Well, as everyone now knows, our old air-cooled 911 engines weren't designed for low-zinc oils, so we want to find oils with high ZDDP levels. Diesel rated oils became the initial go-to oil for the older hobbyists, because diesel engines didn't have catalysts until recently, so they had higher levels of it. However, as most of you also know, in recent years, diesel engines have been fitted with catalysts and Diesel Particulate Filters (DPF), and consequently the zinc levels have been reduced somewhat. So just picking any old diesel rated oil no longer guarantees high ZDDP.

To further complicate things, the oil manufacturers change their oil formulation from time to time, and don't make widespread announcements about it. It's not a trade secret, but you have to go to their websites and look up the oils and see whether anything has changed recently.

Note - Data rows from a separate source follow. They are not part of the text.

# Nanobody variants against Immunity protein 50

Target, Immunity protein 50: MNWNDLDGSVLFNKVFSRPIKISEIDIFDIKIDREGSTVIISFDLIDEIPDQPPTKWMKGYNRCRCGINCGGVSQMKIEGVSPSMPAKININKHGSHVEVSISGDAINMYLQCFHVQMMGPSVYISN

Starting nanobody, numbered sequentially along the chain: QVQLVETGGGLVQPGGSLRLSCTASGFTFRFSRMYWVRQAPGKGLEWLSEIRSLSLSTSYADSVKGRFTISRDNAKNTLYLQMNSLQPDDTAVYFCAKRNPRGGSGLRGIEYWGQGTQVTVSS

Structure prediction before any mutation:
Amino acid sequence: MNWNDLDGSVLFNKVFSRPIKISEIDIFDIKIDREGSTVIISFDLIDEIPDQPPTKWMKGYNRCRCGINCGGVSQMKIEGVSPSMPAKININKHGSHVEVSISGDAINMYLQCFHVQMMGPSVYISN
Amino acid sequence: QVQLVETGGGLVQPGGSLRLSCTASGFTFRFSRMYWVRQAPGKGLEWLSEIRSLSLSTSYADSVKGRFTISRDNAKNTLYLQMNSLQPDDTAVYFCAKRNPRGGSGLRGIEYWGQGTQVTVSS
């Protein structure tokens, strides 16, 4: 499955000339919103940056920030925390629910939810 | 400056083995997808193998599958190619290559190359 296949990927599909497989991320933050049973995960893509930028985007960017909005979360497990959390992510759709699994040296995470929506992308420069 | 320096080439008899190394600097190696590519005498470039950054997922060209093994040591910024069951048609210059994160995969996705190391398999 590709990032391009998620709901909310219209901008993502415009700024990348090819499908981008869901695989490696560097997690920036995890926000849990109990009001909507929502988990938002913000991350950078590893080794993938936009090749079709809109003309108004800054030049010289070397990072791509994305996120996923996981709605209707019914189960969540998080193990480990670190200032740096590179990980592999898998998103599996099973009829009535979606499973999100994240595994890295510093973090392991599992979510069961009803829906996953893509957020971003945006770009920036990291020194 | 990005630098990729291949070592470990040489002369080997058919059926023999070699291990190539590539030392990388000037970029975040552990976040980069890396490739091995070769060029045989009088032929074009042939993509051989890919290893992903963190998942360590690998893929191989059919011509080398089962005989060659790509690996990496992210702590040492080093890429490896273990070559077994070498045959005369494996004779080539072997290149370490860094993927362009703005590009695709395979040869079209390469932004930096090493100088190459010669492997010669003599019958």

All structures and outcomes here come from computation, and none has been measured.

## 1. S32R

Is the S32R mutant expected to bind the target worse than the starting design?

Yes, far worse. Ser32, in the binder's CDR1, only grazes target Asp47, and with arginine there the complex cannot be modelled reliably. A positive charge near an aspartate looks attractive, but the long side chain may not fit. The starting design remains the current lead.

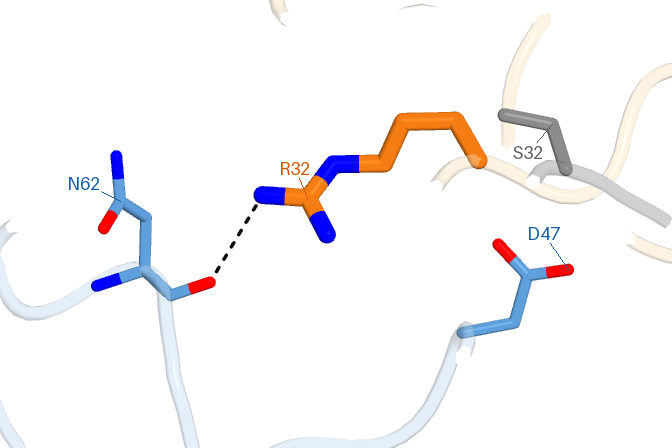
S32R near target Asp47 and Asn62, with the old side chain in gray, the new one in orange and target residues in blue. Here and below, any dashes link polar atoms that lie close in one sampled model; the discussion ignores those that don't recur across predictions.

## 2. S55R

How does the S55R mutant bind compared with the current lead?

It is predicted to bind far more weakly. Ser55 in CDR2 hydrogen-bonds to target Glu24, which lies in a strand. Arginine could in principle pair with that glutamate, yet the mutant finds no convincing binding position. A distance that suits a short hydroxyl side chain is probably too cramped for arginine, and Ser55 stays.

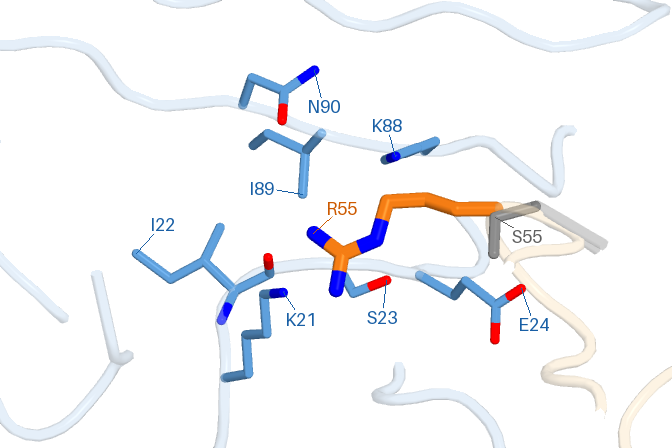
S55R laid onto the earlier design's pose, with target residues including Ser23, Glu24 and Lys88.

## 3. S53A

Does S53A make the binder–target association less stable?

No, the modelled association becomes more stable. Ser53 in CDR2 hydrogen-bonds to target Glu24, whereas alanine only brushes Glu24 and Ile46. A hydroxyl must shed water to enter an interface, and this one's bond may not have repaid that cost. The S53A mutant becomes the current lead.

Since that's a PITA, I've been using the Ford Motorcraft brand 15W-40 diesel oil for Powerstroke Engines. I don't have the experience that some of you do with building 911 engines for decades and seeing how long they last and what wears out, or what wears out in racing, so If you have good results with a particular oil, I won't argue. But I chose the Ford Diesel stuff because it says right on the bottle, "Contains more than 1000PPM of phosphorus (that's the P in ZDDP). Not for use in catalyst-equipped engines." Yeah, that sounds like the good stuff to me. I was using Delo for a long time, and still use it in some other old cars, and I can't say I ever had a problem with it. But the label on the bottle doesn't tell you much. So I lean towards the Ford Diesel stuff. Especially when it's on sale at Walmart!

Anyway, some things to think about when you go shopping for oil. And if in doubt, check the web site for the oil manufacturer.